My mind had made it far more salacious than it actually was - I thought that the mushroom was more like the food Alice tries in Wonderland and that the children ate portions of it to grow/shrink/fly!

Instead the mushroom, an earthstar, belongs to a discredited witch and when Ben and Ellen first save and then befriend Trudy they learn the secrets of the earthstar's magic and have several adventures over a couple of days of summer.

The book is in fact very reminiscent of Jill Murphy's Worst Witch or even James Nichol's stories about Arianwyn and just a very sweet early reader about families, holidays and friendship.

Reading the books was a funny mix of familiarity and discovery and unlike so often when you go down memory lane very much not a disappointment, however a little research into the author shows that she wrote many books in a similar vein but I don't think I will tarnish my nostalgia by trying any more of them!

Friday, 9 October 2020

Micro Review 14


Pandora's Jar by Natalie Haynes (Pan Macmillan)

Regular readers will have hopefully picked up on my love of mythology and Haynes' writing style and will thus be unsurprised that I though this book simply wonderful.
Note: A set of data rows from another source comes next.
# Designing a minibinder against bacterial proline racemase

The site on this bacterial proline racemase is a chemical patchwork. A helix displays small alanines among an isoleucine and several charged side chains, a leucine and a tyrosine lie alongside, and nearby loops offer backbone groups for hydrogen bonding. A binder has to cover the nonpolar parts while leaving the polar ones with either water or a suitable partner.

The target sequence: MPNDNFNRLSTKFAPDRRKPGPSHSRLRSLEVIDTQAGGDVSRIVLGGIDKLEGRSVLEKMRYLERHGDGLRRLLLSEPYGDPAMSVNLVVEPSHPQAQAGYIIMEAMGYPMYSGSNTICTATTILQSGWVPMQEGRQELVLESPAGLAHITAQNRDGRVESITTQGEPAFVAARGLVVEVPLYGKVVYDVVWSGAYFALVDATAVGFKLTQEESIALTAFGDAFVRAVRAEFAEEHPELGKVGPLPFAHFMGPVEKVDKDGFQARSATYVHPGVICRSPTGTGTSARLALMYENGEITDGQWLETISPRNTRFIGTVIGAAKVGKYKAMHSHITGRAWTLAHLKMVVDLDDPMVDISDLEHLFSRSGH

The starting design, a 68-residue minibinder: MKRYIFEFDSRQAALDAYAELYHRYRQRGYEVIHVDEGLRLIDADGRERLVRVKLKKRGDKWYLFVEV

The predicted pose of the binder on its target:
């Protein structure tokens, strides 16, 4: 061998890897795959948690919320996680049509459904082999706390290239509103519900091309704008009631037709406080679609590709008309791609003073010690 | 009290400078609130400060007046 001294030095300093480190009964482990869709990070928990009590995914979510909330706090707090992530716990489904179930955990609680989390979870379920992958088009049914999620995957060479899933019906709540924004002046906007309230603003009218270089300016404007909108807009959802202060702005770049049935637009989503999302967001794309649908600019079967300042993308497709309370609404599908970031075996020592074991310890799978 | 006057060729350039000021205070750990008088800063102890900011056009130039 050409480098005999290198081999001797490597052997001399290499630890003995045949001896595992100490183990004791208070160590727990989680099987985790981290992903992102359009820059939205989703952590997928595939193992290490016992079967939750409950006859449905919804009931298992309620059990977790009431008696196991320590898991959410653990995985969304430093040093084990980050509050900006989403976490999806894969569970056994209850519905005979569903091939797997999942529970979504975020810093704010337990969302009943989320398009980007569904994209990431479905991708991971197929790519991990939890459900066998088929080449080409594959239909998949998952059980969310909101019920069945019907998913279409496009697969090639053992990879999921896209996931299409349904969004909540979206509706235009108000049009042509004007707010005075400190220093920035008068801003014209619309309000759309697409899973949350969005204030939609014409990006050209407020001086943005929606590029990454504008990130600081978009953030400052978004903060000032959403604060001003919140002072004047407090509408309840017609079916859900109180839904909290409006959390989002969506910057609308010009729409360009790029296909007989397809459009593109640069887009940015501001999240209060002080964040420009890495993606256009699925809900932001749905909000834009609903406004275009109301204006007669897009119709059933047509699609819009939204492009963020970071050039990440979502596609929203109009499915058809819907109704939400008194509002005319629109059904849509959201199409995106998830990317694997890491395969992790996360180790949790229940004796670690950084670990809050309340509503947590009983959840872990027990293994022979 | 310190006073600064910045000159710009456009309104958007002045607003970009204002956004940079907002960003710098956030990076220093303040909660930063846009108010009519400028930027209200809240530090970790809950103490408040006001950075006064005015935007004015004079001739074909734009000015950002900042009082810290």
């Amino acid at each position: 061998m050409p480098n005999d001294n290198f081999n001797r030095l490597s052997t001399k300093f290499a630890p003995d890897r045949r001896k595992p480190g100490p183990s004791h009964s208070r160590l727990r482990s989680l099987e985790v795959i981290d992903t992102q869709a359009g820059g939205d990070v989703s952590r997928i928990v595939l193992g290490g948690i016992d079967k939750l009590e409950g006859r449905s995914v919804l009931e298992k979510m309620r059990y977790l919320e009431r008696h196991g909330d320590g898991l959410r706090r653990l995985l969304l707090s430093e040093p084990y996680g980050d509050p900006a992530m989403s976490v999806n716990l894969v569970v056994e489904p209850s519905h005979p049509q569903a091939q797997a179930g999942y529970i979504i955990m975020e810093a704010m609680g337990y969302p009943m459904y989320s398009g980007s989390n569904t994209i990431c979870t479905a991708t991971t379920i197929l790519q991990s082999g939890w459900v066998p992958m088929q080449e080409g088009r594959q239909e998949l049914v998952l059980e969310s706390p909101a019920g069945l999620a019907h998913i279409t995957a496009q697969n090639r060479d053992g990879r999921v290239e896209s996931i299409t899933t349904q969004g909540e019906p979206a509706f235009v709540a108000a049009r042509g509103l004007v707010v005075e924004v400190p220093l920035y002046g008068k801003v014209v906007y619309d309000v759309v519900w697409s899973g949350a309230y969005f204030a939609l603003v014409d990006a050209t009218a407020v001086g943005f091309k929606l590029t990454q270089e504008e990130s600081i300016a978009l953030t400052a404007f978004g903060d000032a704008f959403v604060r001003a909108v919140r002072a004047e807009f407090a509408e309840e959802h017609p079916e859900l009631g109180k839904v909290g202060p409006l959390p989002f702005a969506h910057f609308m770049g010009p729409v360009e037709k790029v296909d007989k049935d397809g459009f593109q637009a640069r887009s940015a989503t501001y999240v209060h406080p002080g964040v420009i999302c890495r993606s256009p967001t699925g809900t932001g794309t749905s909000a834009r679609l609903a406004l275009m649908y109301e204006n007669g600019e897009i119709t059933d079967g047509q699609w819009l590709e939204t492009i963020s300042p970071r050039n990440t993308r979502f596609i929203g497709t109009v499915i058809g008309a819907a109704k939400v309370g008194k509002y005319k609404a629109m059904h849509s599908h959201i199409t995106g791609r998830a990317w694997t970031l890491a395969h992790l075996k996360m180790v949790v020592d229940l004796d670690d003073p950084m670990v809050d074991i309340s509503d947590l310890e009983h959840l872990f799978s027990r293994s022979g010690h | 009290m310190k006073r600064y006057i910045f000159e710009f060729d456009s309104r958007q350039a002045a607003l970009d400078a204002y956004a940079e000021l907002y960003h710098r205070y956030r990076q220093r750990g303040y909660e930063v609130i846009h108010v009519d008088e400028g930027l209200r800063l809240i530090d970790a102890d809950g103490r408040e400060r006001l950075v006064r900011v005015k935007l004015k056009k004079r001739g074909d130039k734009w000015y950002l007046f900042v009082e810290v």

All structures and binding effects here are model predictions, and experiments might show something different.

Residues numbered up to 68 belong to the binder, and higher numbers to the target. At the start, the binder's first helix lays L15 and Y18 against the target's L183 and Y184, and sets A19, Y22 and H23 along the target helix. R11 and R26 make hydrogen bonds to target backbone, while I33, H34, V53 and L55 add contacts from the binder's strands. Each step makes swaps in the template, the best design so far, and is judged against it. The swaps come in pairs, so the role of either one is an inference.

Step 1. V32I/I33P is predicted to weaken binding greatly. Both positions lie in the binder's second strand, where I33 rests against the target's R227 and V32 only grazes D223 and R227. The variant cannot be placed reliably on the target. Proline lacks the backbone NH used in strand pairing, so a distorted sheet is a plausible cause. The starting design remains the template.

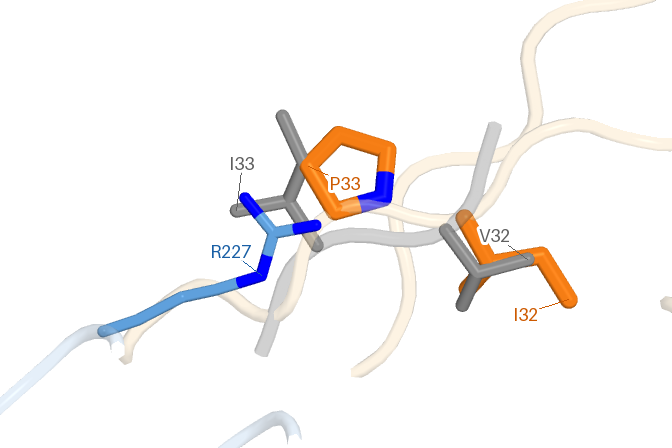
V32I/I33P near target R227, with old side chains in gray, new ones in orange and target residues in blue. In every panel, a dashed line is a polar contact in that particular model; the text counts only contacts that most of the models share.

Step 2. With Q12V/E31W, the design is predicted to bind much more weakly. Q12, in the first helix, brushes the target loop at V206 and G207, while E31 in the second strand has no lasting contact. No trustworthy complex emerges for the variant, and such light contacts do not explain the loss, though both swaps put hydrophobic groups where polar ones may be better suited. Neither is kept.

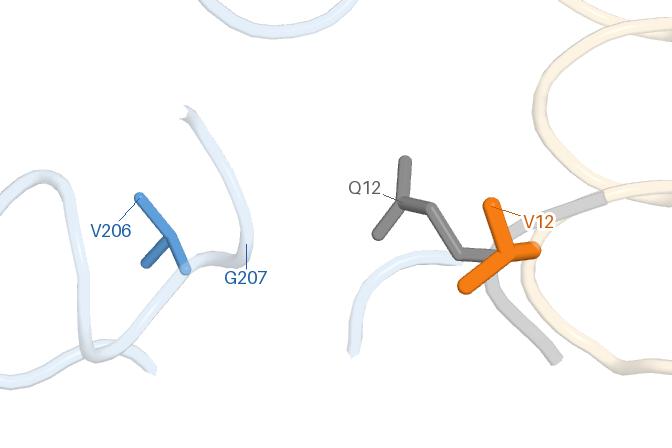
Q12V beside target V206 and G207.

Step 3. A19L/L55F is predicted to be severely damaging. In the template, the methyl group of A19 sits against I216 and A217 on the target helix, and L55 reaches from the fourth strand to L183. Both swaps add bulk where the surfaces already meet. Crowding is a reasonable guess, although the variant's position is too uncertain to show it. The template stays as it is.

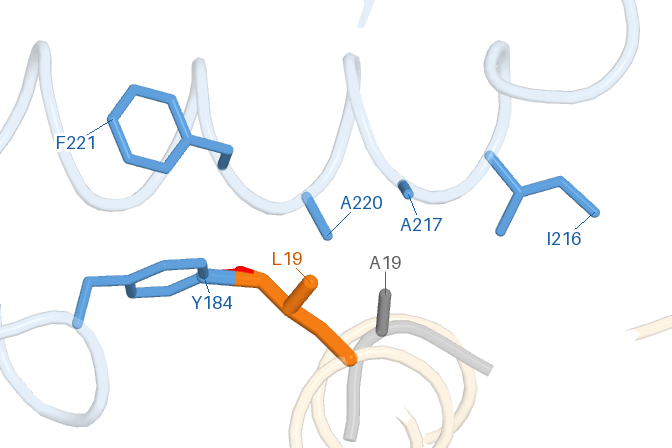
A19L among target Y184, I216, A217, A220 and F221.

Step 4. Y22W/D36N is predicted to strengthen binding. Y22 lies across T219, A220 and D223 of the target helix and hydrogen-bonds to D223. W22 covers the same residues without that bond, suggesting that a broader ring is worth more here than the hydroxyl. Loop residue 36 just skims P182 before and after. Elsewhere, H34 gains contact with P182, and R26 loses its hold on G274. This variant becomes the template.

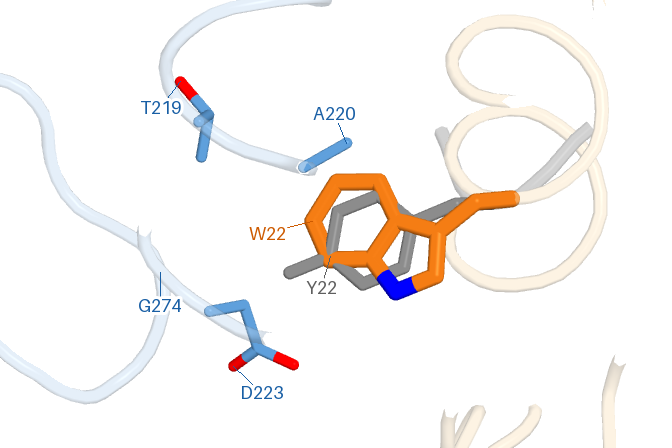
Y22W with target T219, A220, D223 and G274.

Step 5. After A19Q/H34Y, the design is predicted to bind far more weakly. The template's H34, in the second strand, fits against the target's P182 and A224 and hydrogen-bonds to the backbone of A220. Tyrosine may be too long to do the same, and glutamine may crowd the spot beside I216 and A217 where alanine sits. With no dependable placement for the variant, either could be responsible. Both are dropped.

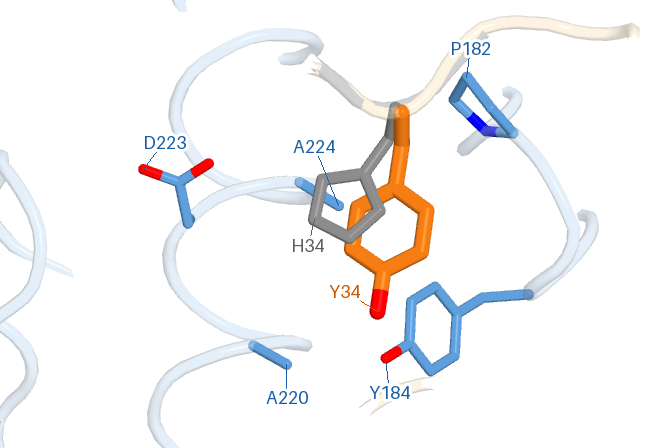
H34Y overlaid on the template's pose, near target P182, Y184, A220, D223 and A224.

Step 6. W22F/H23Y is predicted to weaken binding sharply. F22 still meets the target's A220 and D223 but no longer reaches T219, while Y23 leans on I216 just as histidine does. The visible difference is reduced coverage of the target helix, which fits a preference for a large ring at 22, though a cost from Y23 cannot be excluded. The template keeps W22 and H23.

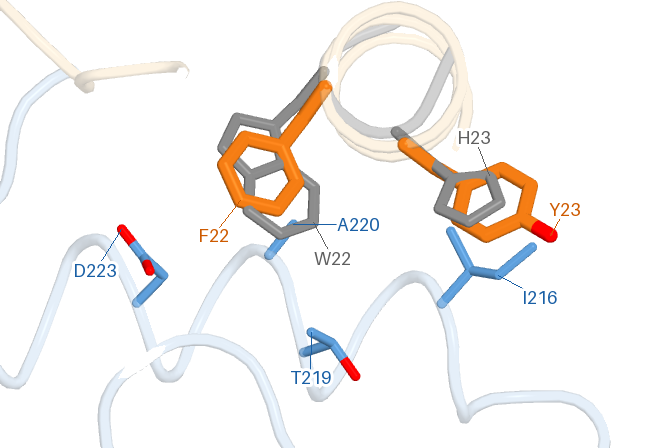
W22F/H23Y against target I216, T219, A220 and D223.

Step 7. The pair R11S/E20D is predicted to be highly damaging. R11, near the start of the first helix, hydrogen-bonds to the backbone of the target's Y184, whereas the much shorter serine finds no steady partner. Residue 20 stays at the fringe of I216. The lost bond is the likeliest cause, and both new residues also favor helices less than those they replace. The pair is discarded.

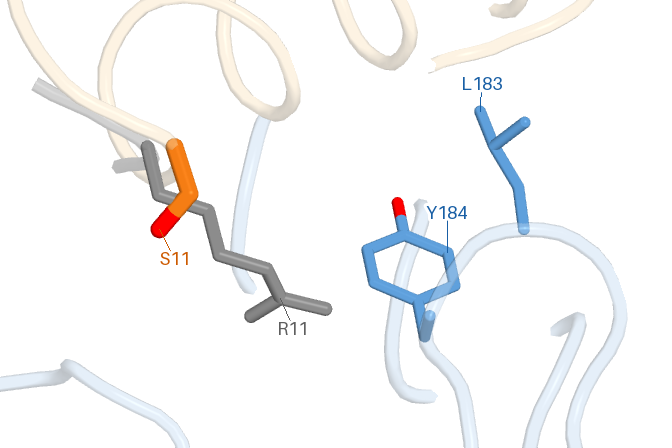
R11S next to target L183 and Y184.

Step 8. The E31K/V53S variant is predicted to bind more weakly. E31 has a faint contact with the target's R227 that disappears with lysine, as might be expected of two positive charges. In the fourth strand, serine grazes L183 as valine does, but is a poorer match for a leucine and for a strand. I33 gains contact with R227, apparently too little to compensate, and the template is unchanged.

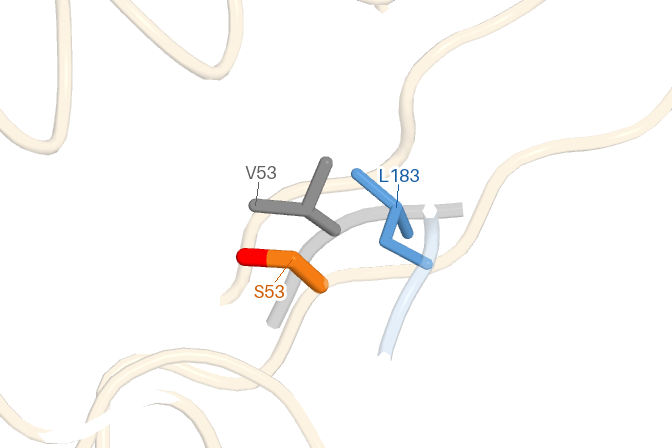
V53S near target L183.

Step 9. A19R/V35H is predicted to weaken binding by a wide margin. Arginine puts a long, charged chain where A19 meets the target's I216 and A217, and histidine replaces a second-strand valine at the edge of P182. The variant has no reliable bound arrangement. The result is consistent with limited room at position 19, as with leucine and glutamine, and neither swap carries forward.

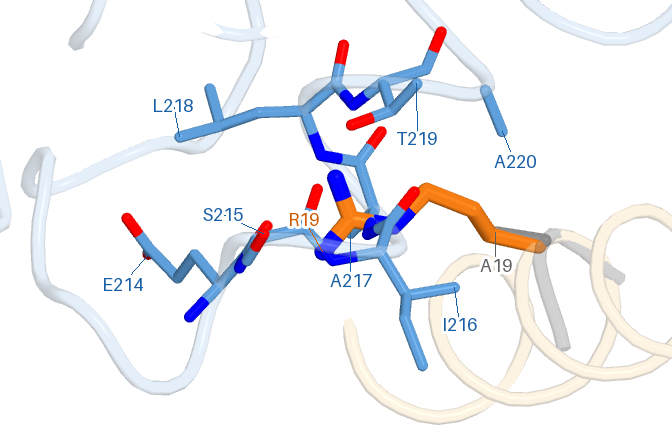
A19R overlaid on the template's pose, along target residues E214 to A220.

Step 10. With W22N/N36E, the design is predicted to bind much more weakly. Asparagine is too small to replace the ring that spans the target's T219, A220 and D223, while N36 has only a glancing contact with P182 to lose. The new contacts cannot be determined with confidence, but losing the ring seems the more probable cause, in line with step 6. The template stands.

Pandora's Jar is a non fiction book taking a critical look at many of the females in classical literature and then their portrayal in art and literature through the centuries since. Fans of Haynes' previous work will not be surprised to find that the original tales were often very different to the tales we know today.

That Pandora had a jar not a box is just the start of this look at the original stories and their subsequent retellings and the reasons for the alterations. The classic Harryhausen film Jason and the Argonauts would have been quite different if the original source material had been used too...

Looking into the retelling, simplifying and reworking of 'classics' fascinates me - to the extent that I wrote my MA dissertation on the topic. This book reminded me of the research I found so enthralling whilst also making me laughing out loud (and snorting in disgust) at the points Haynes, in her inimitable way, makes.

Another book that I know I will dip in and out of in the future.